§ **INSTRUCTIONS FOR THE TASK**
Filter the entries, keeping every line with the string "earlier".

-------- EXERCISE INPUTS

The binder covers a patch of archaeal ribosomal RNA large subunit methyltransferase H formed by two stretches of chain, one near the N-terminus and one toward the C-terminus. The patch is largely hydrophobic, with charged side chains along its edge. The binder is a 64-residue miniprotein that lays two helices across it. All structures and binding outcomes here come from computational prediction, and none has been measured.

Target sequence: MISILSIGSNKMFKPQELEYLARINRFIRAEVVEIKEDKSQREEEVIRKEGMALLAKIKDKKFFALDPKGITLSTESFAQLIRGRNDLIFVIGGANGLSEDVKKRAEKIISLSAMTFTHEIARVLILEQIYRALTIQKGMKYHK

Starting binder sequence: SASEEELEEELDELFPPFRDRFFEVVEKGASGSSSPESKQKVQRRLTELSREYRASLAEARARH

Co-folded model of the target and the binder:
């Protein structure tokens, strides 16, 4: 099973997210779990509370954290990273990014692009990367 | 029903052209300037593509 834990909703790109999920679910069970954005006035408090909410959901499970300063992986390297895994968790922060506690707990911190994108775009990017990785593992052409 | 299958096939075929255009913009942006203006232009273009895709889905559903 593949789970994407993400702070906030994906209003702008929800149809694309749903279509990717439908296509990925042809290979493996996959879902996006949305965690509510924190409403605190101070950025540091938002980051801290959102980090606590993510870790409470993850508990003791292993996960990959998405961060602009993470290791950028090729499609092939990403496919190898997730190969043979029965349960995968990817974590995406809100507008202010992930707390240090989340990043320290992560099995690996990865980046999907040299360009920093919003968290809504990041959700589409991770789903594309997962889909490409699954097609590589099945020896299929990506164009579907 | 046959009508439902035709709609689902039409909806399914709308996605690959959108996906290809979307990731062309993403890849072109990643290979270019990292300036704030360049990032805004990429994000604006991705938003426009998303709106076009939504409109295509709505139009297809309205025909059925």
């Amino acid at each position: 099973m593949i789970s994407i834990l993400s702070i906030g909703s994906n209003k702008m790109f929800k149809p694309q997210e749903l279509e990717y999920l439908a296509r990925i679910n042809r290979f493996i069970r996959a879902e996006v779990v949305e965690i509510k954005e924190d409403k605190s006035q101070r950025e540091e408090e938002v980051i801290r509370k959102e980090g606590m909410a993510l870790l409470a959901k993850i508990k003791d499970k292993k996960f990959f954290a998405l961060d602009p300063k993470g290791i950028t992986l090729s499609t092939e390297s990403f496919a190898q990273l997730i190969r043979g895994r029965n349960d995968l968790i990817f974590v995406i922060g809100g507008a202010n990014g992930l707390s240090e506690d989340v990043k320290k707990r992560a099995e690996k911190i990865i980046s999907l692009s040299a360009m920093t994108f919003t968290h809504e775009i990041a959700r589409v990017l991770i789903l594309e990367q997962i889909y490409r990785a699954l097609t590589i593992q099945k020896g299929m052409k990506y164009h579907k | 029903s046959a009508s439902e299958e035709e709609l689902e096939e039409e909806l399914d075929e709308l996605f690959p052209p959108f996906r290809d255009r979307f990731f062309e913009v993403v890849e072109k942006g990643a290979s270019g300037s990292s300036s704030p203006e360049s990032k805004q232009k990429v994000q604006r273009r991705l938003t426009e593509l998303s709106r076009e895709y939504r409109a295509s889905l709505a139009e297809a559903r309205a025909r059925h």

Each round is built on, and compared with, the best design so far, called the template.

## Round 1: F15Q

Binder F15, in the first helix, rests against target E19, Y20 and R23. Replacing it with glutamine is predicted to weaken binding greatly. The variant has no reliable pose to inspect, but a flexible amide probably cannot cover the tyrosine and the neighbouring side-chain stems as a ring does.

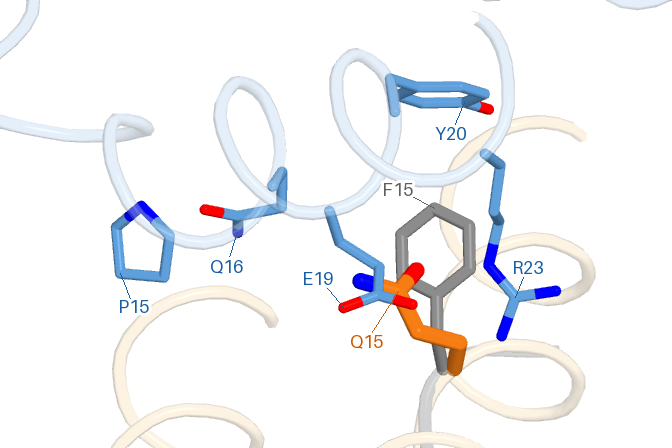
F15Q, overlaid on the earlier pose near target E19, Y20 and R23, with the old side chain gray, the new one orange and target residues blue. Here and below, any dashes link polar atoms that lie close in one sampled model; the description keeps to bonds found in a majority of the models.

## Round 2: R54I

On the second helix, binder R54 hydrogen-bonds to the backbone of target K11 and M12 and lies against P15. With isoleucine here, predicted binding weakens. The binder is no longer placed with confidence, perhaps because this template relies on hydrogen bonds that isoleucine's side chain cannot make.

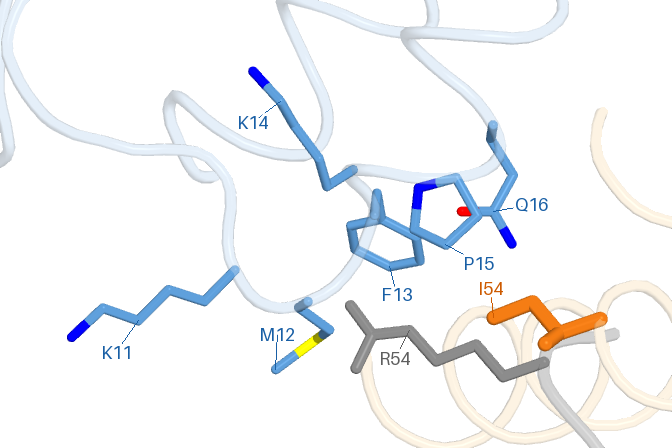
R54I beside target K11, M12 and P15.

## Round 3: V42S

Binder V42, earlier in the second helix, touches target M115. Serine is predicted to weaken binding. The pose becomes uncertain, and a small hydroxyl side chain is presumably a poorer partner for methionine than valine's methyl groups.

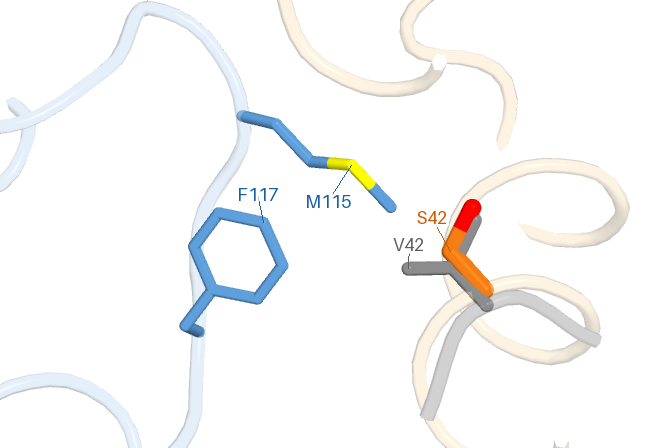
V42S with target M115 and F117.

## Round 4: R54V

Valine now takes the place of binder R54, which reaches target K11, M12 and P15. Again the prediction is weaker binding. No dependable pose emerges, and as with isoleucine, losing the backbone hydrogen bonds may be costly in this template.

----------------

§ **YOUR RESPONSE**
F15Q, overlaid on the earlier pose near target E19, Y20 and R23, with the old side chain gray, the new one orange and target residues blue. Here and below, any dashes link polar atoms that lie close in one sampled model; the description keeps to bonds found in a majority of the models.
Binder V42, earlier in the second helix, touches target M115. Serine is predicted to weaken binding. The pose becomes uncertain, and a small hydroxyl side chain is presumably a poorer partner for methionine than valine's methyl groups.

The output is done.